I was calculating the average potential energy of gas particles in an uniform gravitational field. I have obtained the expected answer - $\left< U\right>=\tau$, but I am not very sure "what exactly it means". Therefore, I am looking for experimental ways to test this result (if I know how to test it, I probably know what it means).
Basically, I started with: $$N\left< U_{potential} \right>=\int^\infty_0mgh\mathbb{N}(h)\ dh\tag{1}$$
Where $N$ is the total number of air particles, $\mathbb{N}$ is the number of air particle per unit height.
In order to obtain the average value, we need to find $\mathbb{N}(h)$ - consider at any height $h_i$, we have chemical potential $\mu_i$:
$$\mu_i=\mu_{external}+\mu_{internal}\tag{2}$$
which is just $\mu_i=\mu_{gravitional\ potential}+\mu_{ideal\ gas}$:
$$\mu_i=mgh_i+\tau \ln (n/n_Q)\tag{3}$$
Where $\tau$ is fundamental temperature, and $n$ is concentration $\big(n(h)*(Area)=\mathbb{N}(h)\big)$ and $n_Q$ is quantum concentration.

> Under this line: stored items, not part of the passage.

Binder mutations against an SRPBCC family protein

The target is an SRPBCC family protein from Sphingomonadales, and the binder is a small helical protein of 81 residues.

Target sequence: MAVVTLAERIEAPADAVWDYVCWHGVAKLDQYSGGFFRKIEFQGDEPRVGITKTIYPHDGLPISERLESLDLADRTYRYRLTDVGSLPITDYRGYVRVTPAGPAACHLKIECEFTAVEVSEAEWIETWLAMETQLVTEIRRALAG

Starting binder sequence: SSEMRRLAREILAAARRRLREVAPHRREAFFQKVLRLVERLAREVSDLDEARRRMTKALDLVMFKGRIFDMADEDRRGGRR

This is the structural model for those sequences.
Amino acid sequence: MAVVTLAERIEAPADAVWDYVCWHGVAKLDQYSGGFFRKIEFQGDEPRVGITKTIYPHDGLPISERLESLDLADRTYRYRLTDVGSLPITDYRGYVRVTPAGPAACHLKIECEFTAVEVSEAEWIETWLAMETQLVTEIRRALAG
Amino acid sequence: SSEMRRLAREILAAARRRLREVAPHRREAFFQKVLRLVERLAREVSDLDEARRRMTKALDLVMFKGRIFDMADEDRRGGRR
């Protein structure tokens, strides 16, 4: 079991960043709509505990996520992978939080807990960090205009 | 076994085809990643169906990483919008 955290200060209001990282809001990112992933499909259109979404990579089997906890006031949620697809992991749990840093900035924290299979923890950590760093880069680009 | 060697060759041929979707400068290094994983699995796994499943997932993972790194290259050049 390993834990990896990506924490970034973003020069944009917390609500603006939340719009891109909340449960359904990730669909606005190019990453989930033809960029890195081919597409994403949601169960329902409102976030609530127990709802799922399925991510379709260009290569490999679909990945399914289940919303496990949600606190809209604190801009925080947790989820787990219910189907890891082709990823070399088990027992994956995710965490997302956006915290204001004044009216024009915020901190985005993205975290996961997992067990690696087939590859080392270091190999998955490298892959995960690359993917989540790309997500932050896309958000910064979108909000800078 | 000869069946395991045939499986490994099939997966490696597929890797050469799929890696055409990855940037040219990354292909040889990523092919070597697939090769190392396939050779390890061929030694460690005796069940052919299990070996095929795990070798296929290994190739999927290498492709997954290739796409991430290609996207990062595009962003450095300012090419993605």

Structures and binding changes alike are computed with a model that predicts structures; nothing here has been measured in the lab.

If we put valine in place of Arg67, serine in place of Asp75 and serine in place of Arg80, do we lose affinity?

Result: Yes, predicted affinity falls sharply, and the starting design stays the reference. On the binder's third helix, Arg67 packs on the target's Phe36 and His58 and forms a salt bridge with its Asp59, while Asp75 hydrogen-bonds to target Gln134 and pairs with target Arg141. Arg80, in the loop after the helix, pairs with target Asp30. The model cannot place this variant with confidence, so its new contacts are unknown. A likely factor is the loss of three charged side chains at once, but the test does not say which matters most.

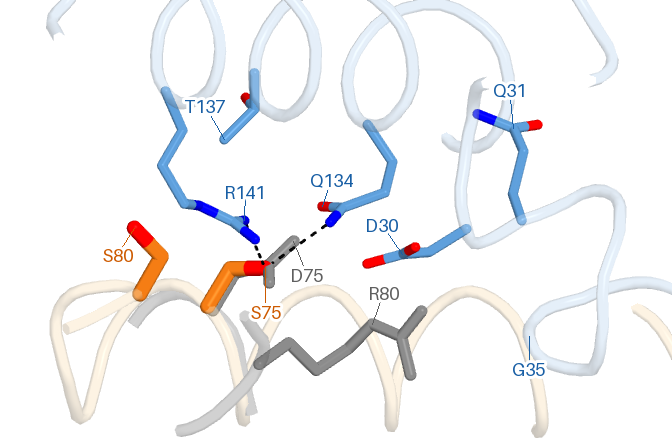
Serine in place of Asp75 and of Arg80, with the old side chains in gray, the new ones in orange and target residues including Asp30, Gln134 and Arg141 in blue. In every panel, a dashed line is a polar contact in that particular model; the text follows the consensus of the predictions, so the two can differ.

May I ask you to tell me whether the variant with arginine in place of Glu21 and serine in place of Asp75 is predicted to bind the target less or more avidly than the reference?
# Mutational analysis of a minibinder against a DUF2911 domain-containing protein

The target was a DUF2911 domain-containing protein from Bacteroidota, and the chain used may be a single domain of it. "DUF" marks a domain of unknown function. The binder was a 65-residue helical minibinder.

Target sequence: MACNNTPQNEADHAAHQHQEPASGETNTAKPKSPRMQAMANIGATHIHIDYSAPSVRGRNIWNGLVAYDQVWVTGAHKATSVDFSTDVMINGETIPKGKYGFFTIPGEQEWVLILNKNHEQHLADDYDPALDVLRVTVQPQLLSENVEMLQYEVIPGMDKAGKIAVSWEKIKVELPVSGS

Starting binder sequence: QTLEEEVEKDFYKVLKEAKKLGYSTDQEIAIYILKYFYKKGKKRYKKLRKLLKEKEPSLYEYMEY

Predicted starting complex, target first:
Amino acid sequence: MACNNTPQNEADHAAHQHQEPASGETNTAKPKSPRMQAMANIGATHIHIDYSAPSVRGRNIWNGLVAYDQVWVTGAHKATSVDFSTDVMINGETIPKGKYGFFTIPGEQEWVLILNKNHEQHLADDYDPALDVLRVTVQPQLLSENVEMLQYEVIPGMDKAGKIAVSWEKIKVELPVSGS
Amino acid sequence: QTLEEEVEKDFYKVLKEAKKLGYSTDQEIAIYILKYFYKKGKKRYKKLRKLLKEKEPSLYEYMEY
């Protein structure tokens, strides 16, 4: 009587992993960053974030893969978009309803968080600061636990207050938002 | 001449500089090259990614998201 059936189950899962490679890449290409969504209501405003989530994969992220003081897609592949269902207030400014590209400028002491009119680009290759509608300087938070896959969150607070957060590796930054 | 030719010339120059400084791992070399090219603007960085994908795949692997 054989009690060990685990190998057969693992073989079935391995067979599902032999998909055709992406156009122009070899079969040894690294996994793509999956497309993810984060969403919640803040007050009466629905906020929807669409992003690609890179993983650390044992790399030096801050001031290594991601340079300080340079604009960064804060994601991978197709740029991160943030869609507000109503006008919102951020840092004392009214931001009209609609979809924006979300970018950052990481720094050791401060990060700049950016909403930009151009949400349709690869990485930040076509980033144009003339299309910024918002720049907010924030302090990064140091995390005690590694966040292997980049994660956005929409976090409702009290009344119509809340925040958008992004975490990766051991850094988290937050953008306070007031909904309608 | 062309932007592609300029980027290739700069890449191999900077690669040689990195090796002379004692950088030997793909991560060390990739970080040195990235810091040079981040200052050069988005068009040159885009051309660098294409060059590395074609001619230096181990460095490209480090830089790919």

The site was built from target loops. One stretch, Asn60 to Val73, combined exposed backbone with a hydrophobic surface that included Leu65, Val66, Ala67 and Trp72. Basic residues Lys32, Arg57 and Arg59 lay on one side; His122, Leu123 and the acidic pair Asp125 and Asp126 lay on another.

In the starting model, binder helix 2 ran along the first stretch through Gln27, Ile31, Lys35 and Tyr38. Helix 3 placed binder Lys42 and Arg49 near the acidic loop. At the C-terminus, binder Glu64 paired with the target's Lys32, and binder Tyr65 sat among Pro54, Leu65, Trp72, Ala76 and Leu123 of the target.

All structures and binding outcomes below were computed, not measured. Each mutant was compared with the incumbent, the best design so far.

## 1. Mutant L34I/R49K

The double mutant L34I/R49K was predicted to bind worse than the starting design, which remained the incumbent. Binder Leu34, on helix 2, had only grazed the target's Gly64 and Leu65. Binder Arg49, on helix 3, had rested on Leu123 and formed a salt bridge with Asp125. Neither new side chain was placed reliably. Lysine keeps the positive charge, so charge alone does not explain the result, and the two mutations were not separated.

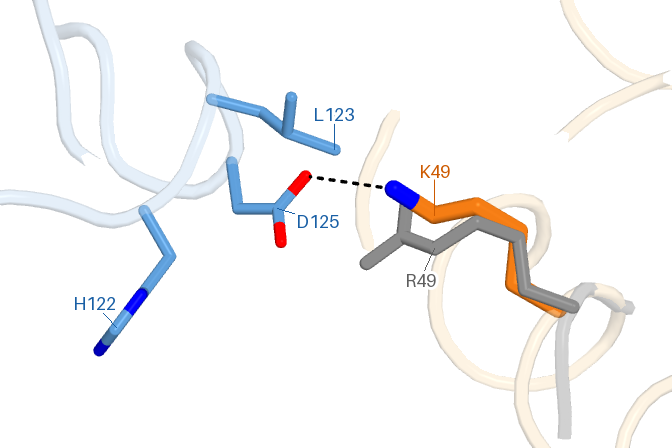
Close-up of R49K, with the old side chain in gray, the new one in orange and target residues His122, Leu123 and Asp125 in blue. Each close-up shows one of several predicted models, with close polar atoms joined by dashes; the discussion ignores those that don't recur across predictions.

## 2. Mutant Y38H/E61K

Assuming temperature is constant. When all the air particles are in diffusive equilibrium : $\mu_i=\mu_j=constant$. From $(3)$ we derive:
$$\mathbb{N}(h)=n_0\exp [-mgh/\tau]\tag{4}$$
By normalization condition: $N=\int_{all} \mathbb{N}(h)\ dh$ implies $n_0=Nmg/\tau$.
Plug these things back into $(1)$ we have at last:
$$\tag{5}\left< U_{potential} \right>=\tau$$
Now it seems to me that the potential energy increase (the average height) as the air particles' temperature increase. If it is true, can I simply heat up a column of air with some very tiny dusts, then I measure if the height of the dusts increase?